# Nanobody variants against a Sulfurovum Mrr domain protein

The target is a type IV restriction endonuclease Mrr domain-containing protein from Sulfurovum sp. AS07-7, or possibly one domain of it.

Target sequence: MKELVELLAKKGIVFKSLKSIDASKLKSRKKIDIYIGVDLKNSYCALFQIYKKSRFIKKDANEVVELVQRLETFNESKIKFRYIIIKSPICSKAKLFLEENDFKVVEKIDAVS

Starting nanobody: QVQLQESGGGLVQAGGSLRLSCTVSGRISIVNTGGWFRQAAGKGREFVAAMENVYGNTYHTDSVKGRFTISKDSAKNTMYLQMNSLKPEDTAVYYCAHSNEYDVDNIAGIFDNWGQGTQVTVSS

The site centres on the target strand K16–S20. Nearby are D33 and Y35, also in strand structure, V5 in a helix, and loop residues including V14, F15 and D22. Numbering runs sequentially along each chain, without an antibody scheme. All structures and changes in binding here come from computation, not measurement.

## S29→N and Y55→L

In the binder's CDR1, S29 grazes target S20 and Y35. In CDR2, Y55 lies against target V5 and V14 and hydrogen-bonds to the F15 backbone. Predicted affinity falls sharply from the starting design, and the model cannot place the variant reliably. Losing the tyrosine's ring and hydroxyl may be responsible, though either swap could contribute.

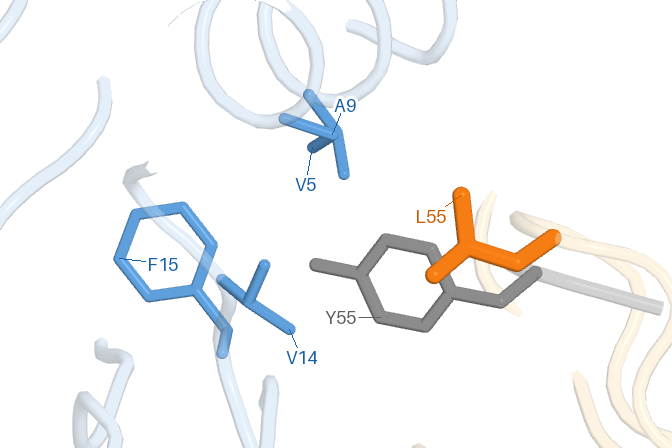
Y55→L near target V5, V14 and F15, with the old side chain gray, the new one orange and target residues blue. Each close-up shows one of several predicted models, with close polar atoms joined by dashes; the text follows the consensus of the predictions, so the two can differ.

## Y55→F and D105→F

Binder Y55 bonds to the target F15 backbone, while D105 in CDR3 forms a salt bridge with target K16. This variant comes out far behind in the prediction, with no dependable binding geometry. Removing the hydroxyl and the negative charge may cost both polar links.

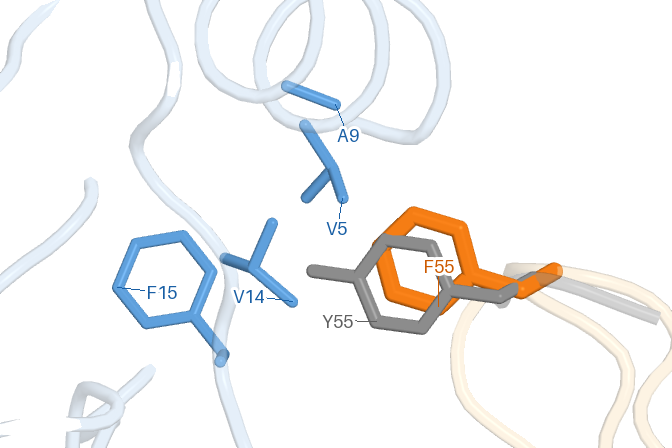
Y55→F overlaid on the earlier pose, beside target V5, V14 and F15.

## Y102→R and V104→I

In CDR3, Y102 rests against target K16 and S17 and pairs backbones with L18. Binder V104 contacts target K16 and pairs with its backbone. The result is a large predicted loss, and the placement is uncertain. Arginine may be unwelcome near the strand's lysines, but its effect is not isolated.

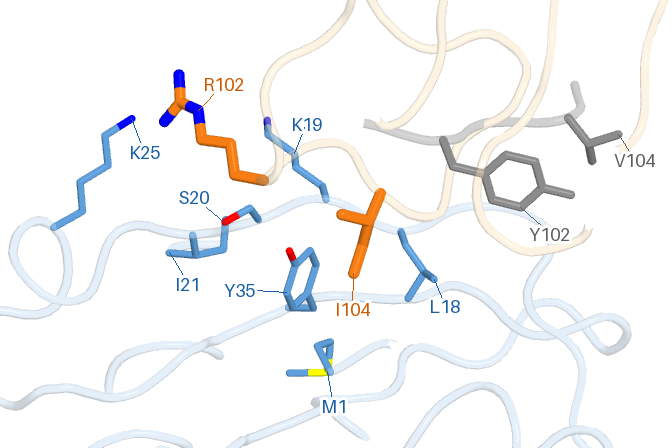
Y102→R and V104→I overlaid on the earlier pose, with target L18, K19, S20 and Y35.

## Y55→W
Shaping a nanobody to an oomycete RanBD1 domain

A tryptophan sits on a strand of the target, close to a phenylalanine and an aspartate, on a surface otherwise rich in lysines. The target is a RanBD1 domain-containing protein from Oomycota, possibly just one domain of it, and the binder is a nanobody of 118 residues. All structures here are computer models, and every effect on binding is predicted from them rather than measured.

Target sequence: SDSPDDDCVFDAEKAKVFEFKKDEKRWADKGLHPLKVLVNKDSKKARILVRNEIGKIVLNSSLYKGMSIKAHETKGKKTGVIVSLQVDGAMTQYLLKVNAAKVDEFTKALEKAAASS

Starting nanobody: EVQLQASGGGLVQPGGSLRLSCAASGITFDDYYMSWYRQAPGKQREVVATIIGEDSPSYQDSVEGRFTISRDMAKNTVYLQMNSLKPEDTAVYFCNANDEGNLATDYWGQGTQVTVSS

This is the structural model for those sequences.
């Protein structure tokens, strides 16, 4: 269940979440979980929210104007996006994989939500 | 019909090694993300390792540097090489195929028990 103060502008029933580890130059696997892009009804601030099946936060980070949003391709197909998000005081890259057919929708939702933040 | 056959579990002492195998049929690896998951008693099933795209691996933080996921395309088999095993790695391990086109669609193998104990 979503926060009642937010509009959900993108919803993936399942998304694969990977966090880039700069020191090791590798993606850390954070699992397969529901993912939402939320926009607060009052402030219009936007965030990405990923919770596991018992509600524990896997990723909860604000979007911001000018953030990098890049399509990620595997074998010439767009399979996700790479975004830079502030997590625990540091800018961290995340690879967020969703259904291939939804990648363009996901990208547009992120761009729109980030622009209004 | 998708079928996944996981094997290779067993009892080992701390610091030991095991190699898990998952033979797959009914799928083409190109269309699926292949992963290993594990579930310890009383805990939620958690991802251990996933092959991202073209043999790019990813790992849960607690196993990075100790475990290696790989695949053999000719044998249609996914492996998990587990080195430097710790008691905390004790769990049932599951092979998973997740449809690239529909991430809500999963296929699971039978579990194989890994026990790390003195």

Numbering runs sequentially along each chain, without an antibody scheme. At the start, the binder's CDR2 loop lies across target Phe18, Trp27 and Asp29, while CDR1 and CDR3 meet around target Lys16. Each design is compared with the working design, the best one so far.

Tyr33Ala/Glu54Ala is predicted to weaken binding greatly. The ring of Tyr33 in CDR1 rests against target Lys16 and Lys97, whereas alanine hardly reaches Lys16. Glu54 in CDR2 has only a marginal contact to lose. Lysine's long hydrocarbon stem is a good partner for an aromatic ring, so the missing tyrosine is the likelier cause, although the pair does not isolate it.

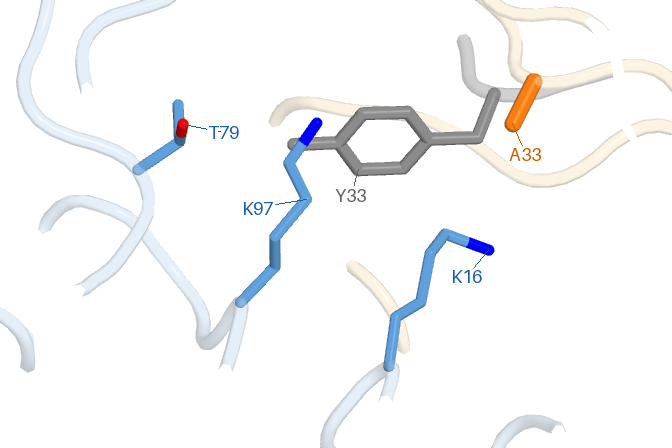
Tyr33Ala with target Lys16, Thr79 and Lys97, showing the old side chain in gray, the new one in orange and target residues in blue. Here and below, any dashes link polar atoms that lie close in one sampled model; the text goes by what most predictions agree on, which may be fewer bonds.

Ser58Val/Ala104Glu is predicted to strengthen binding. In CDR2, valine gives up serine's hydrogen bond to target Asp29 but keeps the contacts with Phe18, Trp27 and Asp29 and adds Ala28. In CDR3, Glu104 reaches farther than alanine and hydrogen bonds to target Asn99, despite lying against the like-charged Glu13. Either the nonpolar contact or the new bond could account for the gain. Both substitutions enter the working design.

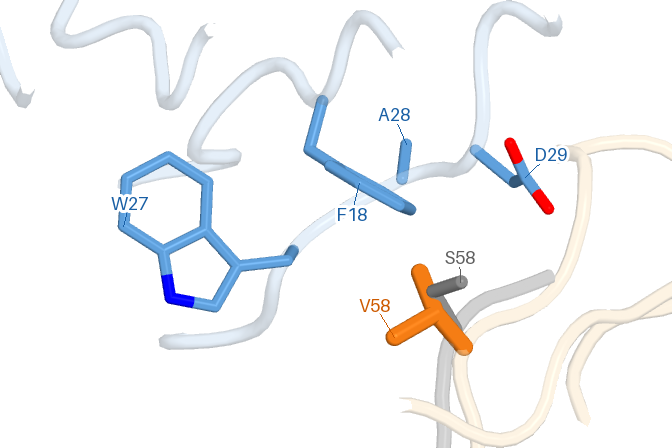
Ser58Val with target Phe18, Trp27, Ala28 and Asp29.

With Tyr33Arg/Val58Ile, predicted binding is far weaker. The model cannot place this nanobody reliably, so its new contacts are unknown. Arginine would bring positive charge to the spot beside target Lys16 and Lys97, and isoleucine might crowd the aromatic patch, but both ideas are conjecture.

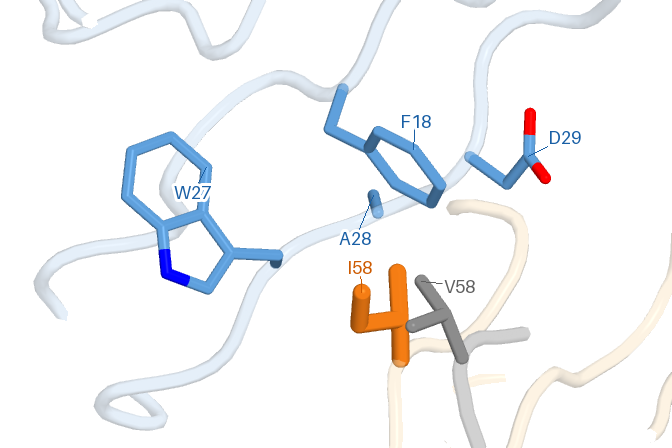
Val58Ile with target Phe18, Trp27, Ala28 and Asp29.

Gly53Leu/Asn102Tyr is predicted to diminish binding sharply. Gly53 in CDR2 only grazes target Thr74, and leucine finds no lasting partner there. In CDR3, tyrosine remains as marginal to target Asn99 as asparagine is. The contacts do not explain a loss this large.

_Aim of the exercise_
Above are records; repeat only the lines starting at the line with "one so far." and ending at the line with "Tyr33Ala/Glu54Ala is predicted", exactly as they appear, both included.

_Your response_
Numbering runs sequentially along each chain, without an antibody scheme. At the start, the binder's CDR2 loop lies across target Phe18, Trp27 and Asp29, while CDR1 and CDR3 meet around target Lys16. Each design is compared with the working design, the best one so far.

Tyr33Ala/Glu54Ala is predicted to weaken binding greatly. The ring of Tyr33 in CDR1 rests against target Lys16 and Lys97, whereas alanine hardly reaches Lys16. Glu54 in CDR2 has only a marginal contact to lose. Lysine's long hydrocarbon stem is a good partner for an aromatic ring, so the missing tyrosine is the likelier cause, although the pair does not isolate it.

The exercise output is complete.